RPD and Higher Risk of Progression to Late AMD
February 2023
Youning Zhang, MD
Location/Affiliation: Los Angeles, Olive View – UCLA Medical Center
Agron E, Domalpally A, Cukras C, Clemons TE, Chen Q, Lu Z, Chew EY, Keenan TDL, for the AREDS and AREDS2 Research Group. Ophthalmology 2022;129:1107-1119. Reticular Pseudodrusen: The Third Macular Risk Feature for Progression to Late Age-Related Macular Degeneration. doi: 10.1016/j.ophtha.2022.05.021. Epub 2022 May 31. PMID: 35660417
Two common methods exist to predict progression to late age-related macular degeneration (AMD): 1) the Age-Related Eye Disease Study (AREDS) 9- step severity scale, and 2) the AREDS simplified severity scale. Both use only 2 phenotypic features: soft drusen and pigmentary abnormalities. Reticular pseudodrusen (RPD) started gaining attention as clinical studies such as AREDS2 have shown that RPD are associated with increased risk of progression to late AMD. This study aims to evaluate the risk of progression to late AMD incorporating this additional risk factor, RPD, and the two traditional risk factors, soft drusen and pigmentary abnormalities.

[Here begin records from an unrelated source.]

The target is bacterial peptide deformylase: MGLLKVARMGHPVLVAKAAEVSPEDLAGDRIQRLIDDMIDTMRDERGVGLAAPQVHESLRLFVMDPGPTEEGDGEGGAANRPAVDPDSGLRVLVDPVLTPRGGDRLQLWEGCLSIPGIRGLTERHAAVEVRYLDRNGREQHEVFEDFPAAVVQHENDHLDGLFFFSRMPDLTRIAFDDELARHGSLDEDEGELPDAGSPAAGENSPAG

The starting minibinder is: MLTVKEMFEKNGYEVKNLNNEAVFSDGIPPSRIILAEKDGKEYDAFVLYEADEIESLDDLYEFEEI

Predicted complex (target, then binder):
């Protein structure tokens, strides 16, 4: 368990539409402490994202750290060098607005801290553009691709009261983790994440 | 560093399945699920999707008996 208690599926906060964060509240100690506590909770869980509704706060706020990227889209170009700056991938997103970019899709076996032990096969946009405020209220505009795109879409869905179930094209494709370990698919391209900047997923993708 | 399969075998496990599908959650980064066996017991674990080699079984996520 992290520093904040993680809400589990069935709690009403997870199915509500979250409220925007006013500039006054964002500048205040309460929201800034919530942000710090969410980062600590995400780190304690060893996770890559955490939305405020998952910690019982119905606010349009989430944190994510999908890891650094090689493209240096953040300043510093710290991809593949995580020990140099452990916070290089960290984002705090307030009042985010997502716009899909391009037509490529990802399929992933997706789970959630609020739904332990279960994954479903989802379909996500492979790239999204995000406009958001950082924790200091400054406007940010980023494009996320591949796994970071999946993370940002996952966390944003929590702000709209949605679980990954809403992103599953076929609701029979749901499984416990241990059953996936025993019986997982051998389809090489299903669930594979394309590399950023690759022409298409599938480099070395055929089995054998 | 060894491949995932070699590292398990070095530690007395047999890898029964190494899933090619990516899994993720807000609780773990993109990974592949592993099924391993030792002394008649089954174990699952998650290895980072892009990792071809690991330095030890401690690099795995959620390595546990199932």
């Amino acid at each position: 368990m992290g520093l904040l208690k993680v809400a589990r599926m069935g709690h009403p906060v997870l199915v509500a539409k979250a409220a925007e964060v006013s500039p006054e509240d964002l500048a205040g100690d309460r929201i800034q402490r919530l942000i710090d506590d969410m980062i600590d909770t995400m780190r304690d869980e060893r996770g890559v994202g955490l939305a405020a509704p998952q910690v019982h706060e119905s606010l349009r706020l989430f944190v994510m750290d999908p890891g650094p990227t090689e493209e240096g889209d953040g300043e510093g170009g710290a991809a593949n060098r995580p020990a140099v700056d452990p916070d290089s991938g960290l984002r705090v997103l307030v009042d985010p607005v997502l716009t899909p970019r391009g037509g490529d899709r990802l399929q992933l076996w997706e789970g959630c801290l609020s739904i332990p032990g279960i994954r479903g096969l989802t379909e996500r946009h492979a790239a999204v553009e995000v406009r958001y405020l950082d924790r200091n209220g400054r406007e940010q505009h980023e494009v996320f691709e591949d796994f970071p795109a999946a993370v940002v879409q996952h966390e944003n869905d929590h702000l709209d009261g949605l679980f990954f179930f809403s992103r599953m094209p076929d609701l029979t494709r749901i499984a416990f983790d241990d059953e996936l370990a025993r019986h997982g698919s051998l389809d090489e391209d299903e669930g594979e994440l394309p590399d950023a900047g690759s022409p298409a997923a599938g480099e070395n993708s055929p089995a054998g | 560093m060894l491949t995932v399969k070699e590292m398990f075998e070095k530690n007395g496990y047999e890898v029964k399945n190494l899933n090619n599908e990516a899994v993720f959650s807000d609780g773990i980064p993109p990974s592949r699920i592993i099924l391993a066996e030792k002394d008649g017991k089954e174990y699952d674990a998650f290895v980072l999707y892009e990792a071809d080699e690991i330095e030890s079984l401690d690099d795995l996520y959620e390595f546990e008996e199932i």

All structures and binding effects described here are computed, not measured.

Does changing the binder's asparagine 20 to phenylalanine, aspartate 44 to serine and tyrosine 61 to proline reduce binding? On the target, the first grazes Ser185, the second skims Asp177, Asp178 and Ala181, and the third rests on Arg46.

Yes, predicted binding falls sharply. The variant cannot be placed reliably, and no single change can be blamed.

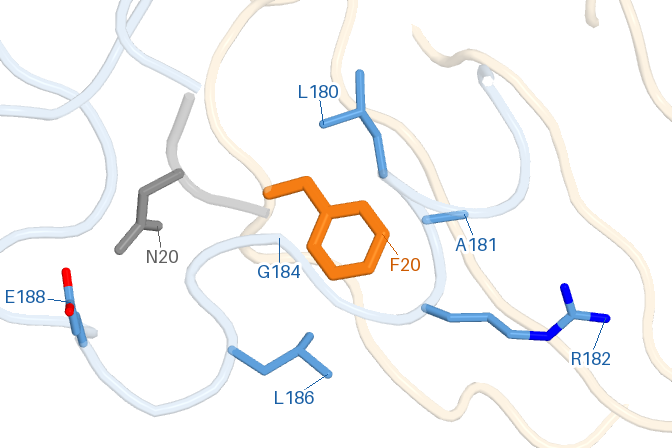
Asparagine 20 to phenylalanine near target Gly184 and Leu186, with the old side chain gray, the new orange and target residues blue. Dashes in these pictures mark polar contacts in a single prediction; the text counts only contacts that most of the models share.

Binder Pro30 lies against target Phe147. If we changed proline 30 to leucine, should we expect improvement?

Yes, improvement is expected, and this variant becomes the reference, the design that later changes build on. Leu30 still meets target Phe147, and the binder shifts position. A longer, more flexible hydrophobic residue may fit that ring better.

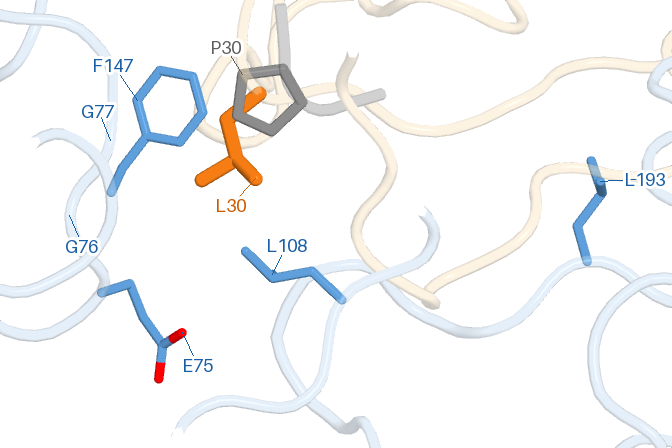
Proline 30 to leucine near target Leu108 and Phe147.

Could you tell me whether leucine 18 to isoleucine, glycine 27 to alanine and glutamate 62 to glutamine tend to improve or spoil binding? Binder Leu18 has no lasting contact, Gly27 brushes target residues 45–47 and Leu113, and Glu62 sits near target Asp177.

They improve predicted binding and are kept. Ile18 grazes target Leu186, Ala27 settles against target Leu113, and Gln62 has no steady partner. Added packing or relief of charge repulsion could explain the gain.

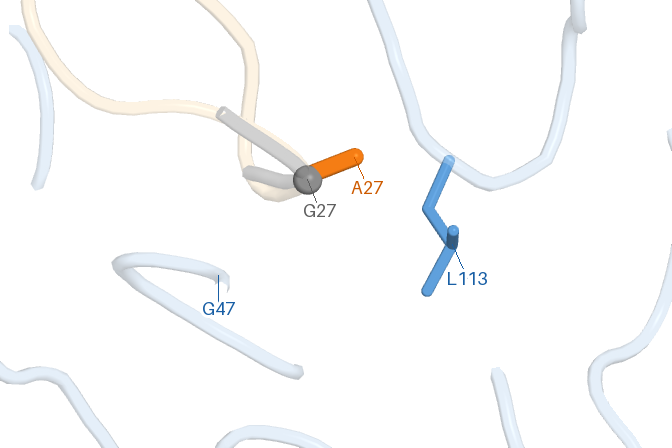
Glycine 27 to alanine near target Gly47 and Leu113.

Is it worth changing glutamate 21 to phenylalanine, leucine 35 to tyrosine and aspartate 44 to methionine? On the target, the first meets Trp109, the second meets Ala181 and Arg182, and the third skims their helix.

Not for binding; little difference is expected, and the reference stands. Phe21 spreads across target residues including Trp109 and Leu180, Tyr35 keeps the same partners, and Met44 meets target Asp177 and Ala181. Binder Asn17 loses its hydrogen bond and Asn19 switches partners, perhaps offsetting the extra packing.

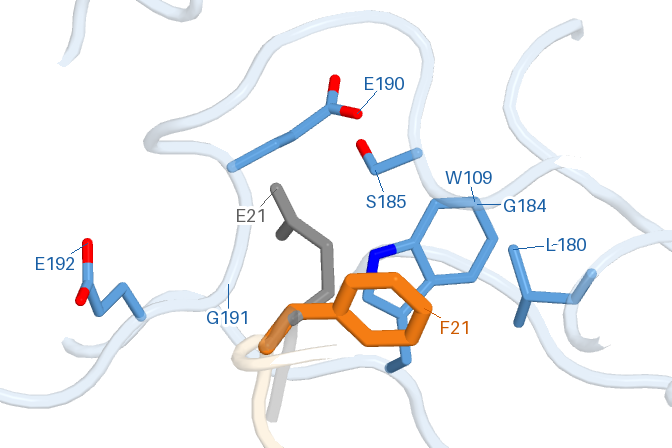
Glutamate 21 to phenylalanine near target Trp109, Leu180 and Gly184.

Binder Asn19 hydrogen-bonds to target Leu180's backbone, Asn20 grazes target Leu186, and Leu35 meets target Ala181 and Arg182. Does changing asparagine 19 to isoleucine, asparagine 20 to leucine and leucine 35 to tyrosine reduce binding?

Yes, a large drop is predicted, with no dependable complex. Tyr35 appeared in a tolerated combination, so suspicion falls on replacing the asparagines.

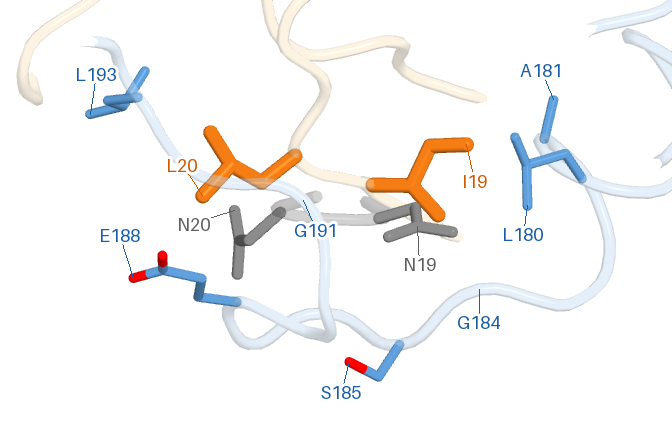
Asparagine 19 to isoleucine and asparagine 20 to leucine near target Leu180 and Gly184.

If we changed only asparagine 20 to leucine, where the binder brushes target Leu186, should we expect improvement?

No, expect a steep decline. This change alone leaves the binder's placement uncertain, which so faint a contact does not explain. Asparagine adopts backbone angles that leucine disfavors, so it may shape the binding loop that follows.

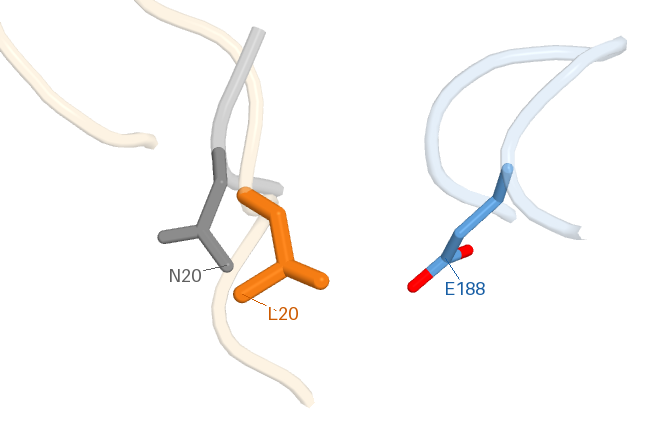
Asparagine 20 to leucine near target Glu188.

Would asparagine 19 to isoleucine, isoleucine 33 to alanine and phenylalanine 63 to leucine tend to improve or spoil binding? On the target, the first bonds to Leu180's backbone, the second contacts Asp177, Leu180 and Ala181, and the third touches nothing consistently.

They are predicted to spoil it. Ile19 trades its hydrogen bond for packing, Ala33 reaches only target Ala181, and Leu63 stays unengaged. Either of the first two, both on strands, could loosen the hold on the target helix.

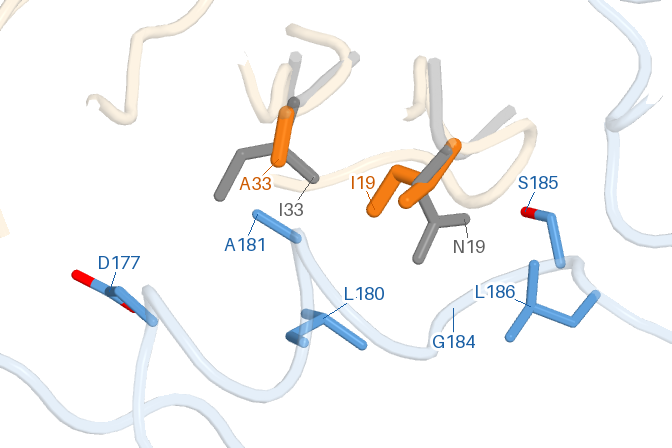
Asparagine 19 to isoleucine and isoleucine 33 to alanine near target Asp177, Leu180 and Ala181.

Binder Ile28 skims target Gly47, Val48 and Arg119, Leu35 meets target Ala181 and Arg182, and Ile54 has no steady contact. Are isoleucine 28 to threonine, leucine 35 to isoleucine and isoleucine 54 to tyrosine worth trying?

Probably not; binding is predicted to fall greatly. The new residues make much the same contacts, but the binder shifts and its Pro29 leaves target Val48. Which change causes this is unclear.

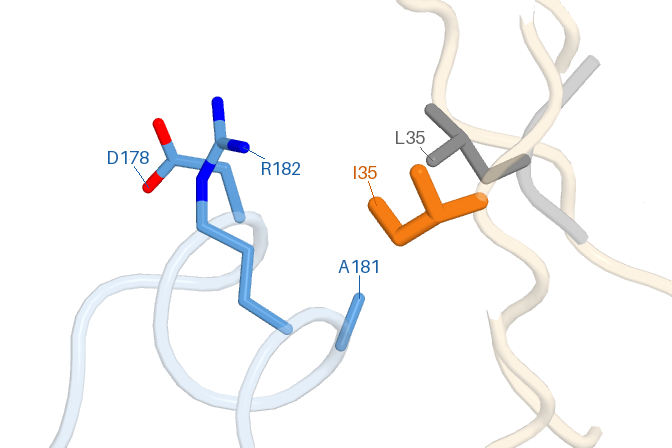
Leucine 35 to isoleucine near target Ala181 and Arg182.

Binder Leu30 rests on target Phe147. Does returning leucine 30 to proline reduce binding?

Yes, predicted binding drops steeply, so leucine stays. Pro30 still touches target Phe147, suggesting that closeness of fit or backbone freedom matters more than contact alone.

The AREDS and the AREDS2 studies were both multicenter phase 3 randomized controlled clinical trials. The AREDS trial assessed the effects of nutritional supplements on AMD and cataract progression, whereas the AREDS2 assessed the effects of carotenoid and omega-3 fatty acid supplements in patients at moderate to high risk of progression to late AMD. Both clinical trials had a 5-year follow up with comprehensive eye examinations and color fundus photos taken at baseline visit and annually thereafter. The primary endpoint was progression to advanced AMD [defined as neovascular AMD or central geographic atrophy (GA)]. The authors used both the aforementioned simplified severity scale as well as the 9-step severity scale, in addition to RPD presence/absence at baseline to determine the risk of progression to late AMD, neovascular AMD, and GA, as 3 separate outcomes.
Risk of progression to late AMD by modified simplified severity scale and RPD status in AREDS
Both modified simplified severity scale and RPD status considered in isolation were significantly associated with high risks of progression to late AMD including GA and neovascular AMD. The hazard ratios (HRs) for RPD presence at each severity level were 3.23, 3.81, 2.28, 1.64, for severity 0-1, 2, 3, 4, respectively. The HRs of RPD at each severity levels for GA were 3.47, 4.97, 3.08, 1.91, for severity 0-1, 2, 3, 4, respectively; for neovascular AMD were 2.96, 3.03, 1.13, 0.96, for severity 0-1, 2, 3, 4, respectively. Kaplan-Meier curves demonstrated that patients with severity level 4 and RPD had the highest progression rate to late AMD, including GA and neovascular AMD.
Risk of progression to late AMD by the 9-step severity scale and RPD status in AREDS
Both the 9-step severity scale and RPD status considered in isolation were significantly associated with higher risks of progression to late AMD including GA and neovascular AMD. The HRs of RPD presence were 5.11 for severity level 1-6 and 1.78 for severity level 7-8. In stratified analyses, the HRs of RPD at level 1-6 was 5.9 and at level 7-8 was 1.86 for GA; the HRs of RPD at level 1-6 was 3.73 and at level 7-8 was 1.05 for neovascular AMD. Kaplan-Meier curves demonstrated that patients with severity level 7-8 and RPD had the highest progression rate to late AMD, including GA and neovascular AMD.
Risk of progression to late AMD by the modified simplified severity scale and RPD status in AREDS2
In isolation, both the modified simplified severity scale and RPD presence were associated with a higher risk of progression to late AMD, however when considered simultaneously, while the risk with the severity scale persisted (HR=2.16 for level 3 and HR=4 for level 4), the risk associated with RPD was only significant for GA (HR=2.05) and not for neovascular AMD (HR=1.14)
Risk of progression to late AMD by the 9-step severity scale and RPD status in AREDS2
Both the 9-step severity scale and RPD presence in isolation were significantly associated with progression to late AMD in general, however RPD presence was associated with significantly increased risks for GA (HR=1.62) but not for neovascular AMD (HR=0.80). When considered simultaneously, each remained significantly associated with increased risks
This study demonstrated that RPD presence when considered in isolation was associated with higher risk of progression to late AMD. Furthermore, RPD presence conferred an additional and independent risk of progression to late AMD when the other two traditional risk factors were taken into account. The study also showed that RPD presence conferred higher risk at lower severity level and higher risk for GA. The authors conclude that incorporating RPD status into the risk profile is important for assessing risk of progression of progression as well as differential risk of GA versus neovascular AMD.